第85話 最終日 彼女の流儀・上

『システィーナ?なるほど』


 非常に不味い展開だ。

 ただでさえ数で負けていて、しかも灰の亡霊ブラウガイストを抑えなきゃいけないのに、ここでシスティーナのラサが加わったら。


『……システィーナですか。参加しているとは聞いていましたが』


 ≪ああ、何をしているかと思えば。ホルストですか……≫


『丁度いい。手伝いなさい。

 あなたの御執心のディートレアですよ。仕留めるチャンスだ』


 ≪ふむ……≫


 興味なさげな声がコミュニケーターから聞こえる。


『どうしたんですか』


 ≪どうしたもこうしたも……呆れているんですよ≫


『はあ?』


 ≪まったくあなたたちはいい度胸をしていますね、感心しますよ≫


 言葉と同時に、唐突にラサがカノンを海賊の騎士達に撃ちかけた。


「え?」


 完全な不意打ちだったんだろう。

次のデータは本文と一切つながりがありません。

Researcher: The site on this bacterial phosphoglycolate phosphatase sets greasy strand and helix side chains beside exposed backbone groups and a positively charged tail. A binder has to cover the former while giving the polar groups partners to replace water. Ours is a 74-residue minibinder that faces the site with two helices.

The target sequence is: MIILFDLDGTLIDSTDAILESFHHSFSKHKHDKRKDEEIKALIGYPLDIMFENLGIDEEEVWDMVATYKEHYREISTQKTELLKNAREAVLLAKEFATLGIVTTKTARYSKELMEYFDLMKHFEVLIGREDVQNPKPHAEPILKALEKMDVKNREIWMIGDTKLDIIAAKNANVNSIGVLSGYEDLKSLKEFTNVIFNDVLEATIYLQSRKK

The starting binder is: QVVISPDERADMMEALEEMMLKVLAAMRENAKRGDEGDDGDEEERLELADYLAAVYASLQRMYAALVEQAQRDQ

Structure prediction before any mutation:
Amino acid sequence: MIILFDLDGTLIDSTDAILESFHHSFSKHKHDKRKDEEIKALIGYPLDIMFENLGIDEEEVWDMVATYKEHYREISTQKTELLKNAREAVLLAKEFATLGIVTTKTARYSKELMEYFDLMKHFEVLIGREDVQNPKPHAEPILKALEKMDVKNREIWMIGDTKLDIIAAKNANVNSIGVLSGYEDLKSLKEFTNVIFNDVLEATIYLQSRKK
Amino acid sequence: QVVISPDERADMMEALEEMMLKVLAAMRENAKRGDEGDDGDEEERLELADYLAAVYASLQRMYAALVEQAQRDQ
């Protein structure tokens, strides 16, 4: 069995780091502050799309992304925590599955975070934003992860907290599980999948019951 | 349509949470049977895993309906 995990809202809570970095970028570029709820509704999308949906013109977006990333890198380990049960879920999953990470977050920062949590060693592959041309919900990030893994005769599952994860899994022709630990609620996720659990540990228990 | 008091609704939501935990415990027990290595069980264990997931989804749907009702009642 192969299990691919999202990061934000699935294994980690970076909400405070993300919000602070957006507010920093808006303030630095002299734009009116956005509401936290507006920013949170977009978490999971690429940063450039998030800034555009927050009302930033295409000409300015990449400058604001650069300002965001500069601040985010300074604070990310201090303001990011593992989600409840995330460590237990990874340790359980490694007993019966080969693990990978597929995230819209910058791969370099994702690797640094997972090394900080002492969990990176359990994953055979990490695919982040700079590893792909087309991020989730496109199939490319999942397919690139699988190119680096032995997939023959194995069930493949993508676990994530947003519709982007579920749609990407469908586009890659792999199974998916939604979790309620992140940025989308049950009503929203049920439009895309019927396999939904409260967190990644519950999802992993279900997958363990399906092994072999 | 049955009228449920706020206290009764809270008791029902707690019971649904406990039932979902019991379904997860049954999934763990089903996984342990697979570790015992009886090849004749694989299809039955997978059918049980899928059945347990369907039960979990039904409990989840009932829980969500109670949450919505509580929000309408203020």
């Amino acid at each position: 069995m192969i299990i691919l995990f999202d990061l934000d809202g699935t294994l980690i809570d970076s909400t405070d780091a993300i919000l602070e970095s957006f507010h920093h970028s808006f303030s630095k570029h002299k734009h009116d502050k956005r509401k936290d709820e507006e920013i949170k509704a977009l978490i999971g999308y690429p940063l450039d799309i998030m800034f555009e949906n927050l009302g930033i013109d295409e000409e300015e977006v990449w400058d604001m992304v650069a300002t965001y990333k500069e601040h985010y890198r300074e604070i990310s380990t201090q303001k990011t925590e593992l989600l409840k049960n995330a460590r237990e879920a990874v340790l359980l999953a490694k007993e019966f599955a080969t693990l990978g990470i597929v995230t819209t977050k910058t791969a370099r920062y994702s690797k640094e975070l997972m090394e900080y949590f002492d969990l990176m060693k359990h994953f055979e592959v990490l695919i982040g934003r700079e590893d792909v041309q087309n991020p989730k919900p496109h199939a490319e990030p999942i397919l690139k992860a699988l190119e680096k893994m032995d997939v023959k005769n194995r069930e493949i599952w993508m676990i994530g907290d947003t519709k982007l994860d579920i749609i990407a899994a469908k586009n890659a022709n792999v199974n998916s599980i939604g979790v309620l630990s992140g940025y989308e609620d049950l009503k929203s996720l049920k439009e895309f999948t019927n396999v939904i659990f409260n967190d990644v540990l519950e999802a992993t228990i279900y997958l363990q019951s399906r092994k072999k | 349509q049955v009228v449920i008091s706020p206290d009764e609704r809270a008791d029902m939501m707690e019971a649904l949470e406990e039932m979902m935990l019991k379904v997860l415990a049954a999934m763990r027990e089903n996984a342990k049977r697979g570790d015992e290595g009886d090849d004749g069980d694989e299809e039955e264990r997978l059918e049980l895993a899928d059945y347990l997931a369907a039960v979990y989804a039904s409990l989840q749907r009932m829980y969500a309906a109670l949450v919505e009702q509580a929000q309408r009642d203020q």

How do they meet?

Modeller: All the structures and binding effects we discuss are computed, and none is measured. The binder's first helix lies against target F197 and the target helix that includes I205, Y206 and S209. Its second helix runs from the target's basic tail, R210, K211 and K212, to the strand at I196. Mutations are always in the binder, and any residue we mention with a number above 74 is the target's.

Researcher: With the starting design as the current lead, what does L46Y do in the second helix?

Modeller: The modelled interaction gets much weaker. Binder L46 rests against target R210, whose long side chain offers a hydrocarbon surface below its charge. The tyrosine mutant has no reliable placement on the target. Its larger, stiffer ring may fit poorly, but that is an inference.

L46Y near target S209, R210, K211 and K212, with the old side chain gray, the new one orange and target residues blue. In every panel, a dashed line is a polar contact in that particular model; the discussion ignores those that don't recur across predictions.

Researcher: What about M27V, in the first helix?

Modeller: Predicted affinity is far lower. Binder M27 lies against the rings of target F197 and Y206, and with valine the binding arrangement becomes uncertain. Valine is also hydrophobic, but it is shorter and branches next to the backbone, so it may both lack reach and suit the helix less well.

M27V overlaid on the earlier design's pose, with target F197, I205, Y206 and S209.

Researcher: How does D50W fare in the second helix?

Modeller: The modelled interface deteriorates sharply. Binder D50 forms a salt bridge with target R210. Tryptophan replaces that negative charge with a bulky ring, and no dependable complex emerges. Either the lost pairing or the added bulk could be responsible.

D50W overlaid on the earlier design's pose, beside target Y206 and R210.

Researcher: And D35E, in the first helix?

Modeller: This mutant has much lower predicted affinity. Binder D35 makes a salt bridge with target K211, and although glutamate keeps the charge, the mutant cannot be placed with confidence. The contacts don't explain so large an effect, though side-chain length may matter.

光弾に追い散らされるように、騎士たちがバラバラに散った。


『何のつもりですか!?』


 ≪分かってない阿呆ですね。戦いは対等でなくてはつまらないのです。

 それを、多数で囲んで嬲るなどという無粋に私を巻き込もうとは≫


『我々を裏切るのですか?』


 さすがにこの行動は予想外だったらしい。ホルストの声にもちょっと動揺っぽいのが混ざっている


 ≪私もあなたも海賊ではありますが共通点はそれだけでしょう。

 あなた方とは仲間でもありませんし、行動を共にしてもいませんし、部下でもありませんが?≫


『なっ?』


 ≪裏切るとは心外ですよ≫


 何をバカなことを言ってるんだ、って口調でシスティーナが言う。

 前にも思ったんだが、あんまりこいつは海賊っぽくない。一匹狼の騎士の乗り手の方が似合ってるな。


『……正気ですか?』


 ≪勿論ですよ。

 そして、私は私の楽しみの邪魔をするものは許しません≫


 ラサのカノンから再び光弾が撃ちだされて、飛行船の気嚢に立て続けに突き刺さった。

 気嚢の一部が爆発し被膜から火の手があがる。飛行船が傾いた。


 ≪ディートと遊ぶのは無粋な邪魔者を全員片づけてからにしますよ≫


『この!イカレ女が!殺しなさい!』


 ホルストの号令で、海賊の騎士達がカノンを撃ちかけた。

 何発もの光弾が空を切り裂き、狙われたラサが鮮やかに左右に切り返して飛ぶ。光弾がラサを追うように飛ぶが、ことごとく空を切る。まったく速さについて行けてない。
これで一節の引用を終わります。